*** Opening of Provided data ***
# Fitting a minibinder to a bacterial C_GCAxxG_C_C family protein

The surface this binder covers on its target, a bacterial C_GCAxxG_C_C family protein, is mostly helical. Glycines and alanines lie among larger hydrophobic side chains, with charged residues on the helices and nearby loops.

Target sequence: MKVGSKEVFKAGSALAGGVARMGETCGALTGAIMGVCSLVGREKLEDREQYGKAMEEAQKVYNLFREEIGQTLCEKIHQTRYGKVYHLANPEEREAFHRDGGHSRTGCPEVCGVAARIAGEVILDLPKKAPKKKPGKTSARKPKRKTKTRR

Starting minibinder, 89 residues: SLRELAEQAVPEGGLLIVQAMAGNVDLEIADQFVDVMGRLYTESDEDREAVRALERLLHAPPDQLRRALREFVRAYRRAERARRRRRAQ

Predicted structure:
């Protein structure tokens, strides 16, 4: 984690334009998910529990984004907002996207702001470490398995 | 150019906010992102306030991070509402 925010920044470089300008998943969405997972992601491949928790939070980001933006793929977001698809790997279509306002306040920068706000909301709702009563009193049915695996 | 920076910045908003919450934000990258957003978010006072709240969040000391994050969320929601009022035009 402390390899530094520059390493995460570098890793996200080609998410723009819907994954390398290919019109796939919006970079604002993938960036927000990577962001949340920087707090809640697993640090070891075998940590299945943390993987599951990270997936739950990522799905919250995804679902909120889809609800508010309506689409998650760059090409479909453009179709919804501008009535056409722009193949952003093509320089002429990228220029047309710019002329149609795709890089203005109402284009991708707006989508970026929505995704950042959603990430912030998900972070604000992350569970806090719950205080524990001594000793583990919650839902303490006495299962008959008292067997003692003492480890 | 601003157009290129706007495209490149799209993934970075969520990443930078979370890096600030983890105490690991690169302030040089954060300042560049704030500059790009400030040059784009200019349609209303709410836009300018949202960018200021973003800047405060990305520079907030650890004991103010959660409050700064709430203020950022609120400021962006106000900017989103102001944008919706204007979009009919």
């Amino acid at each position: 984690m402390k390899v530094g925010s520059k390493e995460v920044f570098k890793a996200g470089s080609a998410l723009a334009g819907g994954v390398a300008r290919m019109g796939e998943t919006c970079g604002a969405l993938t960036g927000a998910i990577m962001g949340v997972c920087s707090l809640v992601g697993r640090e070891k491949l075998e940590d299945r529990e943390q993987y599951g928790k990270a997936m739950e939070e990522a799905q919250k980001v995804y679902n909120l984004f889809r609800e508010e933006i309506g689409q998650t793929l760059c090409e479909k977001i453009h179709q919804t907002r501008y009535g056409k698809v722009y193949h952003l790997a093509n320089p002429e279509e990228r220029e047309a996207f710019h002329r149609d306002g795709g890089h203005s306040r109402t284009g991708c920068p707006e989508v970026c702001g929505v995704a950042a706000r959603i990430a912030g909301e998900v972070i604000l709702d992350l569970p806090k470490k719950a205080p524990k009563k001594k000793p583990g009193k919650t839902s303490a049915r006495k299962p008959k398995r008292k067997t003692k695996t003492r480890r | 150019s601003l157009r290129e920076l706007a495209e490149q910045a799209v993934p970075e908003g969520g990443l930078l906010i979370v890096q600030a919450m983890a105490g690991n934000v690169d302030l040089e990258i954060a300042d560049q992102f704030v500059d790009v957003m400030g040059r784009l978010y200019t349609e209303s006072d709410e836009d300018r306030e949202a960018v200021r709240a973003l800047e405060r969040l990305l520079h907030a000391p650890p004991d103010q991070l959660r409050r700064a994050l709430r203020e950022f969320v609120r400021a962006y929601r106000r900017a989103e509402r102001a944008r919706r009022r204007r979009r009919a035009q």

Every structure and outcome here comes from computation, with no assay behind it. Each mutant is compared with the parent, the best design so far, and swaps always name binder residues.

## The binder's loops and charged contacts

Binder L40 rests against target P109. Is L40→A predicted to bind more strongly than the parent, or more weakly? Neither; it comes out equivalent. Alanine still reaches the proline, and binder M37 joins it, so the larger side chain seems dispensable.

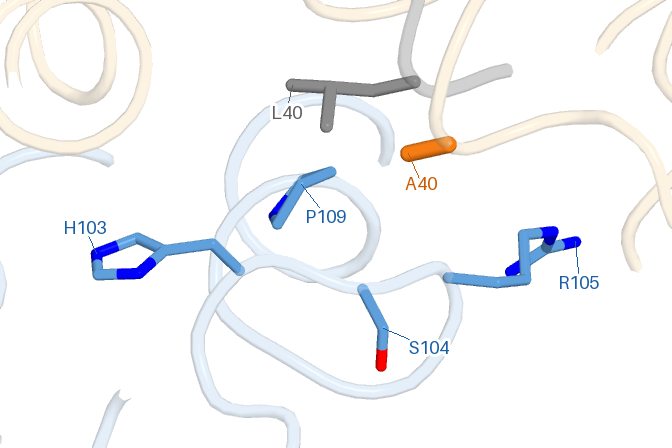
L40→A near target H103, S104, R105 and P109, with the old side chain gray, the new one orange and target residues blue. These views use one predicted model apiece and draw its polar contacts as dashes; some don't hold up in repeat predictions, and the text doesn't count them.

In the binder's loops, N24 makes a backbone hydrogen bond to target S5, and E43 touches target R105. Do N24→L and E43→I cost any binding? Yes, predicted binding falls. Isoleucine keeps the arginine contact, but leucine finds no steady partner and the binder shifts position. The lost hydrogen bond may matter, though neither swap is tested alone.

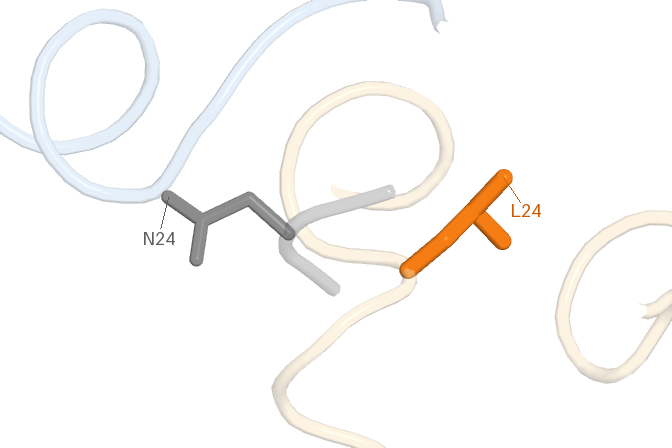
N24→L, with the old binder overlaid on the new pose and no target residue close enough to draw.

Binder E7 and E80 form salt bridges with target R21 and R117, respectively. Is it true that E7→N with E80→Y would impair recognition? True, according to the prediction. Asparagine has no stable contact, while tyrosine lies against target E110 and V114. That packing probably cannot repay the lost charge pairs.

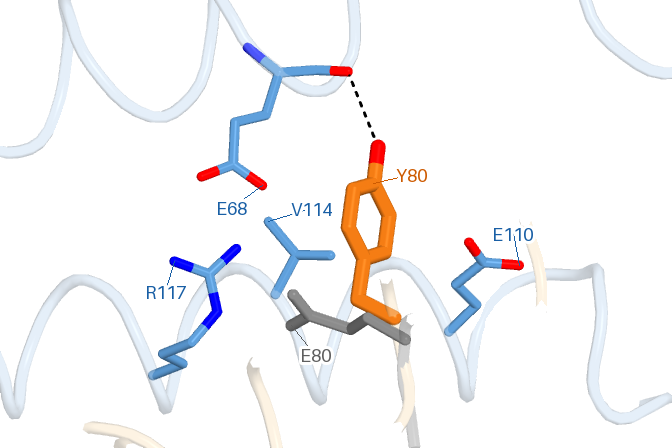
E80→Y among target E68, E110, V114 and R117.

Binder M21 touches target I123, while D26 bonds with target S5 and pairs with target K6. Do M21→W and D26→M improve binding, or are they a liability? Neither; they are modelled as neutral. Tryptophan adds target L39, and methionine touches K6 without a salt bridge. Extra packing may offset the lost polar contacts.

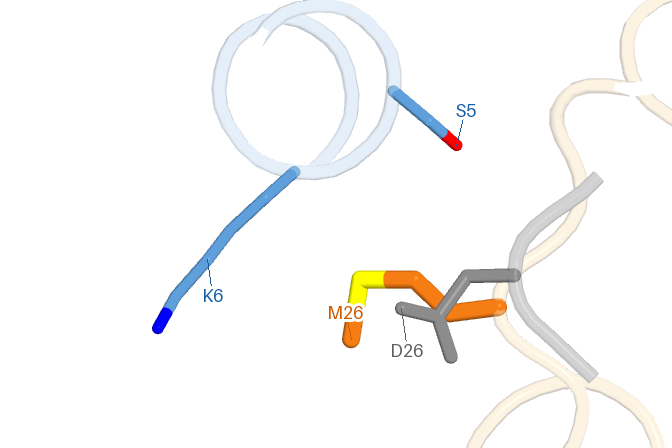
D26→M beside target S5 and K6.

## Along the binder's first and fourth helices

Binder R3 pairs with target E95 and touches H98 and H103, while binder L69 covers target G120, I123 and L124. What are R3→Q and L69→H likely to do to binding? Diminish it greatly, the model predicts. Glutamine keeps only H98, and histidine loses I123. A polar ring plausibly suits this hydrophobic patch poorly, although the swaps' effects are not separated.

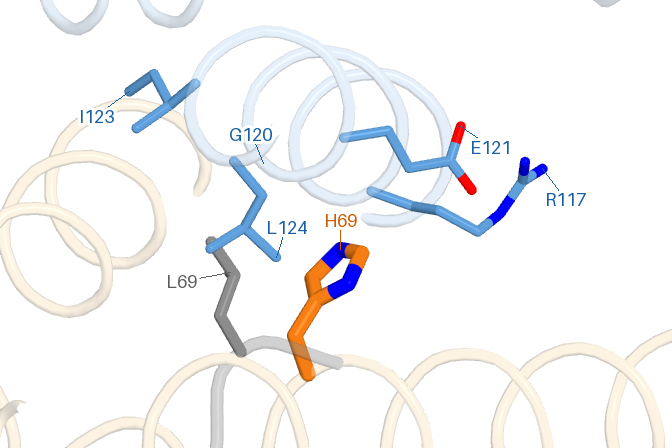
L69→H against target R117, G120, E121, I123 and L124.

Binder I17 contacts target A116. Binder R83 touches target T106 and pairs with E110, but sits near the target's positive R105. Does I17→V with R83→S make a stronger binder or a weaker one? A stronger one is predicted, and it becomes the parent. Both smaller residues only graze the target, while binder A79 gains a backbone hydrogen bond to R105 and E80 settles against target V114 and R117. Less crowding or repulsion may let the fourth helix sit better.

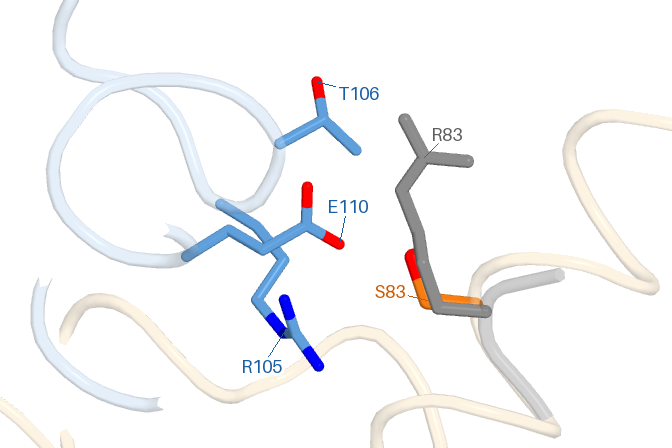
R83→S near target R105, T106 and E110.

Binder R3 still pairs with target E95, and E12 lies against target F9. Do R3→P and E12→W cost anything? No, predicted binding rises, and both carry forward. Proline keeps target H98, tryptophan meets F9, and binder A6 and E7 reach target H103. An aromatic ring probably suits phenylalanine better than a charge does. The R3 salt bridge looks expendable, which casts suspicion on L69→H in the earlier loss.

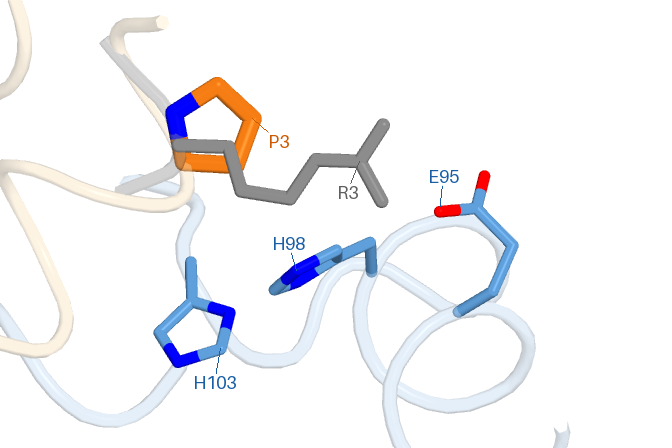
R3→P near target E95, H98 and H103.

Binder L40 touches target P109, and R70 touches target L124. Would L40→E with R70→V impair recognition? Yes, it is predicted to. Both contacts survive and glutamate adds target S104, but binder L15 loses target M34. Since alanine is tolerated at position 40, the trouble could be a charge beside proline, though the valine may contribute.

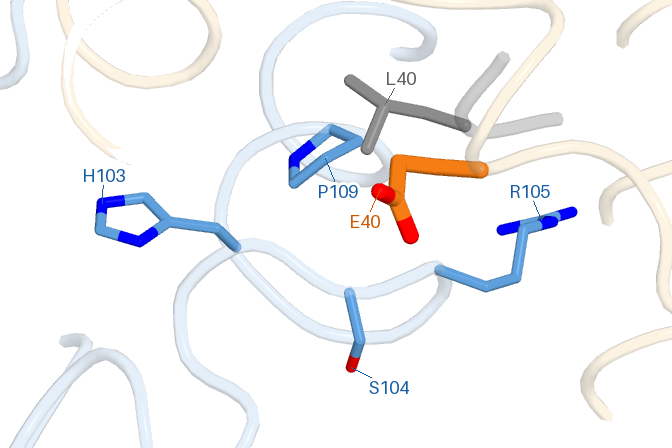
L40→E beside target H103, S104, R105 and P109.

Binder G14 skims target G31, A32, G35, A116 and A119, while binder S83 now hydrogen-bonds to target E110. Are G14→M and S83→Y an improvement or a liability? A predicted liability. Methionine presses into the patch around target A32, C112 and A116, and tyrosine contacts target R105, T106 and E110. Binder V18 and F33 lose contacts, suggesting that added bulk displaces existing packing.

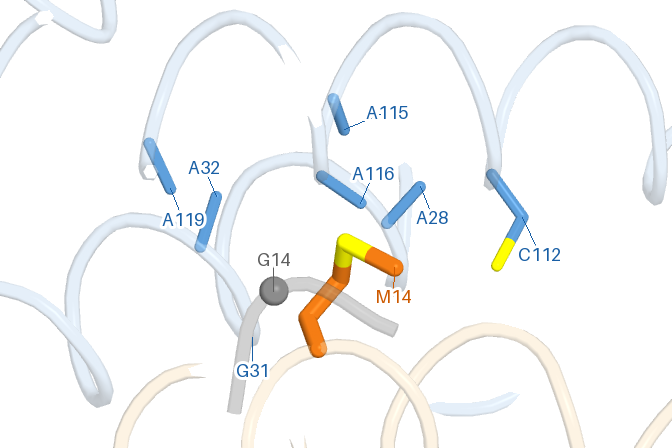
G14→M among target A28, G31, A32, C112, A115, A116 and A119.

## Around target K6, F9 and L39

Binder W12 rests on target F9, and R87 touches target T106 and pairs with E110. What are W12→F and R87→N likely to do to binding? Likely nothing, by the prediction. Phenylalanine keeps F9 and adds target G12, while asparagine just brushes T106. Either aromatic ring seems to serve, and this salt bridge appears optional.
*** Close of Provided data ***
**About this task**
The answer must be the entries above, printed exactly, with no pictures.

**Response for this exercise**
# Fitting a minibinder to a bacterial C_GCAxxG_C_C family protein

The surface this binder covers on its target, a bacterial C_GCAxxG_C_C family protein, is mostly helical. Glycines and alanines lie among larger hydrophobic side chains, with charged residues on the helices and nearby loops.

Target sequence: MKVGSKEVFKAGSALAGGVARMGETCGALTGAIMGVCSLVGREKLEDREQYGKAMEEAQKVYNLFREEIGQTLCEKIHQTRYGKVYHLANPEEREAFHRDGGHSRTGCPEVCGVAARIAGEVILDLPKKAPKKKPGKTSARKPKRKTKTRR

Starting minibinder, 89 residues: SLRELAEQAVPEGGLLIVQAMAGNVDLEIADQFVDVMGRLYTESDEDREAVRALERLLHAPPDQLRRALREFVRAYRRAERARRRRRAQ

Predicted structure:
């Protein structure tokens, strides 16, 4: 984690334009998910529990984004907002996207702001470490398995 | 150019906010992102306030991070509402 925010920044470089300008998943969405997972992601491949928790939070980001933006793929977001698809790997279509306002306040920068706000909301709702009563009193049915695996 | 920076910045908003919450934000990258957003978010006072709240969040000391994050969320929601009022035009 402390390899530094520059390493995460570098890793996200080609998410723009819907994954390398290919019109796939919006970079604002993938960036927000990577962001949340920087707090809640697993640090070891075998940590299945943390993987599951990270997936739950990522799905919250995804679902909120889809609800508010309506689409998650760059090409479909453009179709919804501008009535056409722009193949952003093509320089002429990228220029047309710019002329149609795709890089203005109402284009991708707006989508970026929505995704950042959603990430912030998900972070604000992350569970806090719950205080524990001594000793583990919650839902303490006495299962008959008292067997003692003492480890 | 601003157009290129706007495209490149799209993934970075969520990443930078979370890096600030983890105490690991690169302030040089954060300042560049704030500059790009400030040059784009200019349609209303709410836009300018949202960018200021973003800047405060990305520079907030650890004991103010959660409050700064709430203020950022609120400021962006106000900017989103102001944008919706204007979009009919």
């Amino acid at each position: 984690m402390k390899v530094g925010s520059k390493e995460v920044f570098k890793a996200g470089s080609a998410l723009a334009g819907g994954v390398a300008r290919m019109g796939e998943t919006c970079g604002a969405l993938t960036g927000a998910i990577m962001g949340v997972c920087s707090l809640v992601g697993r640090e070891k491949l075998e940590d299945r529990e943390q993987y599951g928790k990270a997936m739950e939070e990522a799905q919250k980001v995804y679902n909120l984004f889809r609800e508010e933006i309506g689409q998650t793929l760059c090409e479909k977001i453009h179709q919804t907002r501008y009535g056409k698809v722009y193949h952003l790997a093509n320089p002429e279509e990228r220029e047309a996207f710019h002329r149609d306002g795709g890089h203005s306040r109402t284009g991708c920068p707006e989508v970026c702001g929505v995704a950042a706000r959603i990430a912030g909301e998900v972070i604000l709702d992350l569970p806090k470490k719950a205080p524990k009563k001594k000793p583990g009193k919650t839902s303490a049915r006495k299962p008959k398995r008292k067997t003692k695996t003492r480890r | 150019s601003l157009r290129e920076l706007a495209e490149q910045a799209v993934p970075e908003g969520g990443l930078l906010i979370v890096q600030a919450m983890a105490g690991n934000v690169d302030l040089e990258i954060a300042d560049q992102f704030v500059d790009v957003m400030g040059r784009l978010y200019t349609e209303s006072d709410e836009d300018r306030e949202a960018v200021r709240a973003l800047e405060r969040l990305l520079h907030a000391p650890p004991d103010q991070l959660r409050r700064a994050l709430r203020e950022f969320v609120r400021a962006y929601r106000r900017a989103e509402r102001a944008r919706r009022r204007r979009r009919a035009q």

Every structure and outcome here comes from computation, with no assay behind it. Each mutant is compared with the parent, the best design so far, and swaps always name binder residues.

## The binder's loops and charged contacts

Binder L40 rests against target P109. Is L40→A predicted to bind more strongly than the parent, or more weakly? Neither; it comes out equivalent. Alanine still reaches the proline, and binder M37 joins it, so the larger side chain seems dispensable.

L40→A near target H103, S104, R105 and P109, with the old side chain gray, the new one orange and target residues blue. These views use one predicted model apiece and draw its polar contacts as dashes; some don't hold up in repeat predictions, and the text doesn't count them.

In the binder's loops, N24 makes a backbone hydrogen bond to target S5, and E43 touches target R105. Do N24→L and E43→I cost any binding? Yes, predicted binding falls. Isoleucine keeps the arginine contact, but leucine finds no steady partner and the binder shifts position. The lost hydrogen bond may matter, though neither swap is tested alone.

N24→L, with the old binder overlaid on the new pose and no target residue close enough to draw.

Binder E7 and E80 form salt bridges with target R21 and R117, respectively. Is it true that E7→N with E80→Y would impair recognition? True, according to the prediction. Asparagine has no stable contact, while tyrosine lies against target E110 and V114. That packing probably cannot repay the lost charge pairs.

E80→Y among target E68, E110, V114 and R117.

Binder M21 touches target I123, while D26 bonds with target S5 and pairs with target K6. Do M21→W and D26→M improve binding, or are they a liability? Neither; they are modelled as neutral. Tryptophan adds target L39, and methionine touches K6 without a salt bridge. Extra packing may offset the lost polar contacts.

D26→M beside target S5 and K6.

## Along the binder's first and fourth helices

Binder R3 pairs with target E95 and touches H98 and H103, while binder L69 covers target G120, I123 and L124. What are R3→Q and L69→H likely to do to binding? Diminish it greatly, the model predicts. Glutamine keeps only H98, and histidine loses I123. A polar ring plausibly suits this hydrophobic patch poorly, although the swaps' effects are not separated.

L69→H against target R117, G120, E121, I123 and L124.

Binder I17 contacts target A116. Binder R83 touches target T106 and pairs with E110, but sits near the target's positive R105. Does I17→V with R83→S make a stronger binder or a weaker one? A stronger one is predicted, and it becomes the parent. Both smaller residues only graze the target, while binder A79 gains a backbone hydrogen bond to R105 and E80 settles against target V114 and R117. Less crowding or repulsion may let the fourth helix sit better.

R83→S near target R105, T106 and E110.

Binder R3 still pairs with target E95, and E12 lies against target F9. Do R3→P and E12→W cost anything? No, predicted binding rises, and both carry forward. Proline keeps target H98, tryptophan meets F9, and binder A6 and E7 reach target H103. An aromatic ring probably suits phenylalanine better than a charge does. The R3 salt bridge looks expendable, which casts suspicion on L69→H in the earlier loss.

R3→P near target E95, H98 and H103.

Binder L40 touches target P109, and R70 touches target L124. Would L40→E with R70→V impair recognition? Yes, it is predicted to. Both contacts survive and glutamate adds target S104, but binder L15 loses target M34. Since alanine is tolerated at position 40, the trouble could be a charge beside proline, though the valine may contribute.

L40→E beside target H103, S104, R105 and P109.

Binder G14 skims target G31, A32, G35, A116 and A119, while binder S83 now hydrogen-bonds to target E110. Are G14→M and S83→Y an improvement or a liability? A predicted liability. Methionine presses into the patch around target A32, C112 and A116, and tyrosine contacts target R105, T106 and E110. Binder V18 and F33 lose contacts, suggesting that added bulk displaces existing packing.

G14→M among target A28, G31, A32, C112, A115, A116 and A119.

## Around target K6, F9 and L39

Binder W12 rests on target F9, and R87 touches target T106 and pairs with E110. What are W12→F and R87→N likely to do to binding? Likely nothing, by the prediction. Phenylalanine keeps F9 and adds target G12, while asparagine just brushes T106. Either aromatic ring seems to serve, and this salt bridge appears optional.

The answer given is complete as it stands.